The teams' first-generation systems consisted of microtiter plates containing bound carbohydrates. When a protein in a test sample bound to one of the carbohydrates, one of the wells would give off a fluorescent signal. The microtiter plates “worked remarkably well” but the system was difficult to scale up, explains Alvarez. For this reason, about two and a half years ago, they adopted a slide-based system, similar in principle to traditional DNA microarrays. Currently, each slide accommodates 260 unique glycan structures and 5 glycoproteins printed in replicates of six and at two concentrations. The system uses all of the same supporting technologies as gene arrays.

One of the biggest bottlenecks in making carbohydrate microarrays is synthesizing the actual carbohydrates, a laborious and expensive process, out of the reach of most academic labs. Additionally, one of the limitations of the technique is that there is no way of knowing how much sample is bound at each spot. “The carbohydrates are printed at the same concentrations but different sugars may have different coupling efficiencies,” says Alvarez.

Researchers interested in screening a target for glycan-binding can use the system at no charge, provided that the data is made public in the consortium's database. Last year alone the consortium received 100 such requests from researchers. “Anything that anyone believes has putative carbohydrate binding sites is open to screening,” says Alvarez, who has conducted studies using proteins, bacteria and viruses.

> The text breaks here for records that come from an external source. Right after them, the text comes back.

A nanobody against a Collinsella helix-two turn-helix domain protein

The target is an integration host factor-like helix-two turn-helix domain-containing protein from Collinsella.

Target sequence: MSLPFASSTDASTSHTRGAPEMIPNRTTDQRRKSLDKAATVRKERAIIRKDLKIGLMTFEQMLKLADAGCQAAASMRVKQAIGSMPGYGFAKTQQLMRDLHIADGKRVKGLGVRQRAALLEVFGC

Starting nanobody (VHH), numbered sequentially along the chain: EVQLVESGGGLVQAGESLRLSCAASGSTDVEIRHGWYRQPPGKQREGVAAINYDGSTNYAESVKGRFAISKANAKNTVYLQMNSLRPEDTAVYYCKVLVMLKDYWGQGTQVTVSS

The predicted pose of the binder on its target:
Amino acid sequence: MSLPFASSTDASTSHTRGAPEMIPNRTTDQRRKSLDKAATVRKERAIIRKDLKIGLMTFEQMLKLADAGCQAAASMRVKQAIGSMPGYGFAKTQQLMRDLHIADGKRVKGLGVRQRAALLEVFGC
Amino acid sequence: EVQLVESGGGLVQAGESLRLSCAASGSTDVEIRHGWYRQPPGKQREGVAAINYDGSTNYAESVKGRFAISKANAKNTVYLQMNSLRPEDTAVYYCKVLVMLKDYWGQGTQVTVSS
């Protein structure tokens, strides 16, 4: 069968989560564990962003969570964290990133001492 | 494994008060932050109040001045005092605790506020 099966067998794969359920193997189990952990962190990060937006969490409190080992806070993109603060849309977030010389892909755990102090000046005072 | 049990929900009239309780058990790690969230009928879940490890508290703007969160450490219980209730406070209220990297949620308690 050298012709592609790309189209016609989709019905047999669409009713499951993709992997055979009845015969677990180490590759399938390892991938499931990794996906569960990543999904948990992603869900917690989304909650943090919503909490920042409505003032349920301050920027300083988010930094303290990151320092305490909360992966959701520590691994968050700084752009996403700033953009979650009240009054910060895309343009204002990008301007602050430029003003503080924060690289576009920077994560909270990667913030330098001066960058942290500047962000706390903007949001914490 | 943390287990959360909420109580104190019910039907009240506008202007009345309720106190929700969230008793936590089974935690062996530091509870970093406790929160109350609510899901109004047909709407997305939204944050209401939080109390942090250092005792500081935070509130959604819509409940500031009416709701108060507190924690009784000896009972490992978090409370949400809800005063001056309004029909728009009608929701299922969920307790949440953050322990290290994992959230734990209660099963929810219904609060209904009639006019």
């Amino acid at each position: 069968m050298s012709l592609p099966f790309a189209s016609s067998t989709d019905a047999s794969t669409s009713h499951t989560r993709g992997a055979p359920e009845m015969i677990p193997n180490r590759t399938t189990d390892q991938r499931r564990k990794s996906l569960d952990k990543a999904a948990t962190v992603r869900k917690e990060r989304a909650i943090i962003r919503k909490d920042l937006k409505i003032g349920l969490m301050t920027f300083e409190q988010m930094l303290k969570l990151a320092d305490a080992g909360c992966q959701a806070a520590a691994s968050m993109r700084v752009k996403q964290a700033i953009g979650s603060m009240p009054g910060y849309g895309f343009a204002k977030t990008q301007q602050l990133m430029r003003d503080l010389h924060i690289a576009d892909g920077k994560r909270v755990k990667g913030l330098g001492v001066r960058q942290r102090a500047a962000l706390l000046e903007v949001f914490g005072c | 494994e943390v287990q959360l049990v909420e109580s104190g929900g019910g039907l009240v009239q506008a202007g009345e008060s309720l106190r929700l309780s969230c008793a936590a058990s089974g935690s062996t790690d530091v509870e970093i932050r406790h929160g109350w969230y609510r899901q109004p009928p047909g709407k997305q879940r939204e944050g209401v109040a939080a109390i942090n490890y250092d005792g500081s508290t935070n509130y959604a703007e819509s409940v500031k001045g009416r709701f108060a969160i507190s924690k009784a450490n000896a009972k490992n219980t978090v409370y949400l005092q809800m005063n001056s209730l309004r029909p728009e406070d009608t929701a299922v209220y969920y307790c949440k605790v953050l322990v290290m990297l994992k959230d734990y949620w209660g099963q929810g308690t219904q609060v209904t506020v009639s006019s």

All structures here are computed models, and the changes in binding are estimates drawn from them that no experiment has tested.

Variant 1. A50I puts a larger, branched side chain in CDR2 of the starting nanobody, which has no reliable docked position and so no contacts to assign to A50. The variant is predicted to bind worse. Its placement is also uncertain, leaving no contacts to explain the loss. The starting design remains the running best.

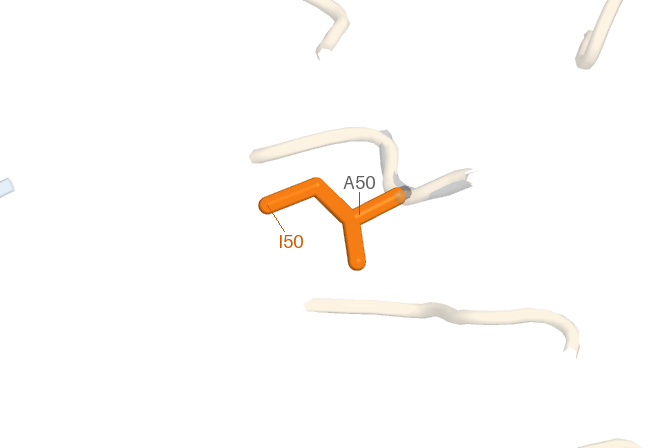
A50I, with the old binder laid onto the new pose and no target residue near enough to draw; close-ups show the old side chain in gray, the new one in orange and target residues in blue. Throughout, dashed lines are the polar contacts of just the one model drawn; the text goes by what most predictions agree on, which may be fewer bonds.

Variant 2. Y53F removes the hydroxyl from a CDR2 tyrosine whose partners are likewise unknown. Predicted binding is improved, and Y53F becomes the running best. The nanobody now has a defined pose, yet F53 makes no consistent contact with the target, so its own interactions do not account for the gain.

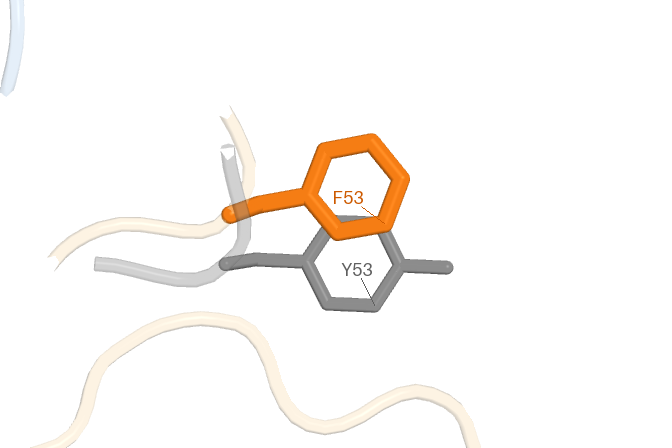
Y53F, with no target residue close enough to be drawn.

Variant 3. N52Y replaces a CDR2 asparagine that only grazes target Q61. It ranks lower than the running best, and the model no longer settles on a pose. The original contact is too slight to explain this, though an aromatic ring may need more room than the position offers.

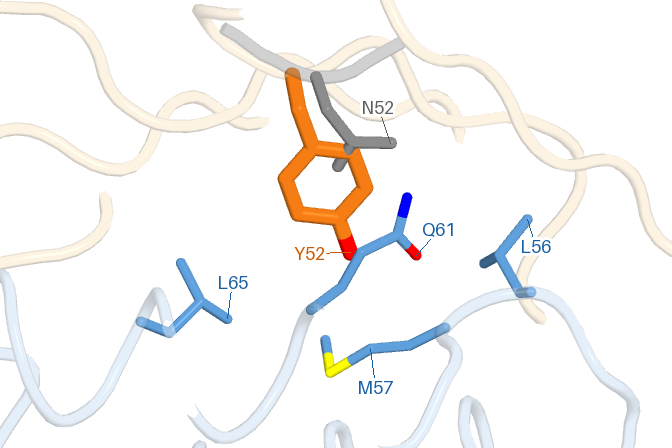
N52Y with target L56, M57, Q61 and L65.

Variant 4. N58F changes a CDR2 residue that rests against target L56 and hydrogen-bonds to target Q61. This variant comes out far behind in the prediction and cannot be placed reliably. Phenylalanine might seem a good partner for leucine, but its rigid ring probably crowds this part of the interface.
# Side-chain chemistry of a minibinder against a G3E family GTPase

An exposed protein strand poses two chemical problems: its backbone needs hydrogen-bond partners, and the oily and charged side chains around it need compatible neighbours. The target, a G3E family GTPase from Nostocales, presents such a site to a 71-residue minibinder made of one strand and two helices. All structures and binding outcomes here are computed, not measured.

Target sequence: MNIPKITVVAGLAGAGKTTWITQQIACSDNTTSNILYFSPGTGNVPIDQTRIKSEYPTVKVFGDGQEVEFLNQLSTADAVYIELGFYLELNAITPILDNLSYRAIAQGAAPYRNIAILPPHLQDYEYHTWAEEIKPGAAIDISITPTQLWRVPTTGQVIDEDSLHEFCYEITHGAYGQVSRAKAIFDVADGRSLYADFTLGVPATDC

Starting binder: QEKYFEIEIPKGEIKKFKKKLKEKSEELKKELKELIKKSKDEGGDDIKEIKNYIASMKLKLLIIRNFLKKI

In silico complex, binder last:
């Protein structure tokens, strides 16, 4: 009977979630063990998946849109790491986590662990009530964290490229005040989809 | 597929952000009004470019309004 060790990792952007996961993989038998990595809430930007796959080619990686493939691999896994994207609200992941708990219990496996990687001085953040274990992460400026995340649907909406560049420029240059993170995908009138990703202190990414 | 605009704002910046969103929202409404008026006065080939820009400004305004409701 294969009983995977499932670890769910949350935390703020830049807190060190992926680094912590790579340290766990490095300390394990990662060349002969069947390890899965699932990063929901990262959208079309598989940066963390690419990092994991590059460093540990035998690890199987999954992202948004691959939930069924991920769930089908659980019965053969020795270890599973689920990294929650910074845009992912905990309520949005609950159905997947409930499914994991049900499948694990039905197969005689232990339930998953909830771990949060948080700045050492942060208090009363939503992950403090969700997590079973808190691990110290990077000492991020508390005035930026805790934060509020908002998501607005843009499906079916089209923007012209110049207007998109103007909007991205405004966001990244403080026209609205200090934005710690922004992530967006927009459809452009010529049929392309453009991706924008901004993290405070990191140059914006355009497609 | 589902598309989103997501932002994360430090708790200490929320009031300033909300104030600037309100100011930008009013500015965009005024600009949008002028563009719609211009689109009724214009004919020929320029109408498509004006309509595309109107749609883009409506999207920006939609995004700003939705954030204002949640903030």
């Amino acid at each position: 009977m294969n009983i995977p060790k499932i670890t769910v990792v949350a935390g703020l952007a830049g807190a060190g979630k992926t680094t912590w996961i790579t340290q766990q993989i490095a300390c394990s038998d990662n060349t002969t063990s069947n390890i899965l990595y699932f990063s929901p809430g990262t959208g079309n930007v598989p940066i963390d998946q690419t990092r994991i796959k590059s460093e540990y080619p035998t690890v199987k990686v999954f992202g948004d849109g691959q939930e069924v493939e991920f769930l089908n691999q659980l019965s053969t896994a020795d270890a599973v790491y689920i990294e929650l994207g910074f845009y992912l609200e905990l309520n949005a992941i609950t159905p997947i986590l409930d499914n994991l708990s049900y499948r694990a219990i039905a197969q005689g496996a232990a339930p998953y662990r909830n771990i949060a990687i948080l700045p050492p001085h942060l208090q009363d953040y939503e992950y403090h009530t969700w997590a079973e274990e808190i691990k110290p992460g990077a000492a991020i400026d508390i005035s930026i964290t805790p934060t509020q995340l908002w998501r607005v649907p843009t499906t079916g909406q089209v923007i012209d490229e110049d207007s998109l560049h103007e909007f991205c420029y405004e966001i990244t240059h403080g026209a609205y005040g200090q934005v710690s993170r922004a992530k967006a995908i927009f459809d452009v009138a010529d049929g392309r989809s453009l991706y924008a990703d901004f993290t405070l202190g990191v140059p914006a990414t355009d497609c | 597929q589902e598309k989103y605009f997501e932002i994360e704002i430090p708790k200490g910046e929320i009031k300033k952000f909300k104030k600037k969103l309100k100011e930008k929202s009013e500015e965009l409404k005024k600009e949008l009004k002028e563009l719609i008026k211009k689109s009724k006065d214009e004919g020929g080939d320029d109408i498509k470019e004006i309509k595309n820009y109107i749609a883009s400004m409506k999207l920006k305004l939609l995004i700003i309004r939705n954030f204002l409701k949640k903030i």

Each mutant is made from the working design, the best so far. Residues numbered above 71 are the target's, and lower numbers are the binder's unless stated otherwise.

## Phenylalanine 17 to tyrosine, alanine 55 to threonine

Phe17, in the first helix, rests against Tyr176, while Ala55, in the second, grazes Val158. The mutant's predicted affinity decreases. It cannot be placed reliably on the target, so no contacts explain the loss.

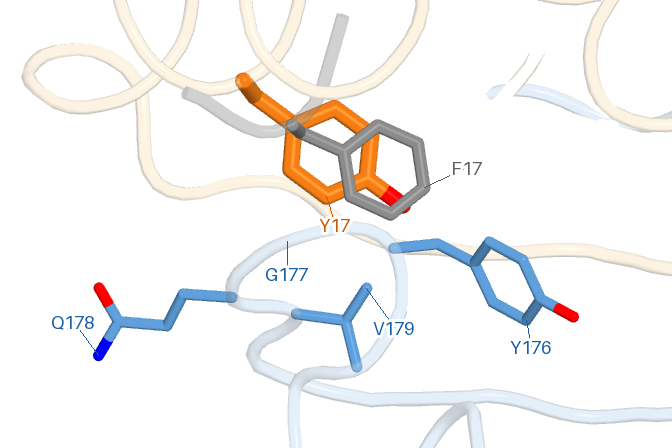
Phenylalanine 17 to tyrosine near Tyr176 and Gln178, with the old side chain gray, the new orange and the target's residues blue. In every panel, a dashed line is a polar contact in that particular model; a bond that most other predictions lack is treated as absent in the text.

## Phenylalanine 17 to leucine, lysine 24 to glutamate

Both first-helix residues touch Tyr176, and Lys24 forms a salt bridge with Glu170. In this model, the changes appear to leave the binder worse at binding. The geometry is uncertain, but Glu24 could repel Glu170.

Box 4: Tissue-Array Software

The scientist who first developed tissue microarrays as a postdoc at the US National Institutes of Health, has now turned his attention to software development. “We produce intelligent pattern recognition software to recognize different cellular features and quantify the staining,” says Juha Kononen, chief scientific officer at Beecher Instruments. Normally tissue-microarray analysis requires manual scoring of stained slides by microscopy. Beecher's software offers modules that recognize different cellular compartments and can determine, for example, whether the staining is in the nucleus or cytoplasm. Other modules can measure the fraction of positively stained cells in a sample or the number of tumor versus normal cells. “For a typical experiment the output file will look at about 20 different parameters for each assay,” says Kononen.

The software, says Kononen, does not replace what a pathologist would do, but “takes out the more repetitive aspects of manually looking at the spots.” So far the focus for the company has been to provide software tools for the analysis of cancer tissues, but it is moving toward other approaches. “We are going to cover noncancer diseases and normal tissue structures,” says Kononen. Another area of development is data integration. “We want to develop software that explores and links observations, and can combine data from tissue microarrays with data from other microarray platforms,” he adds.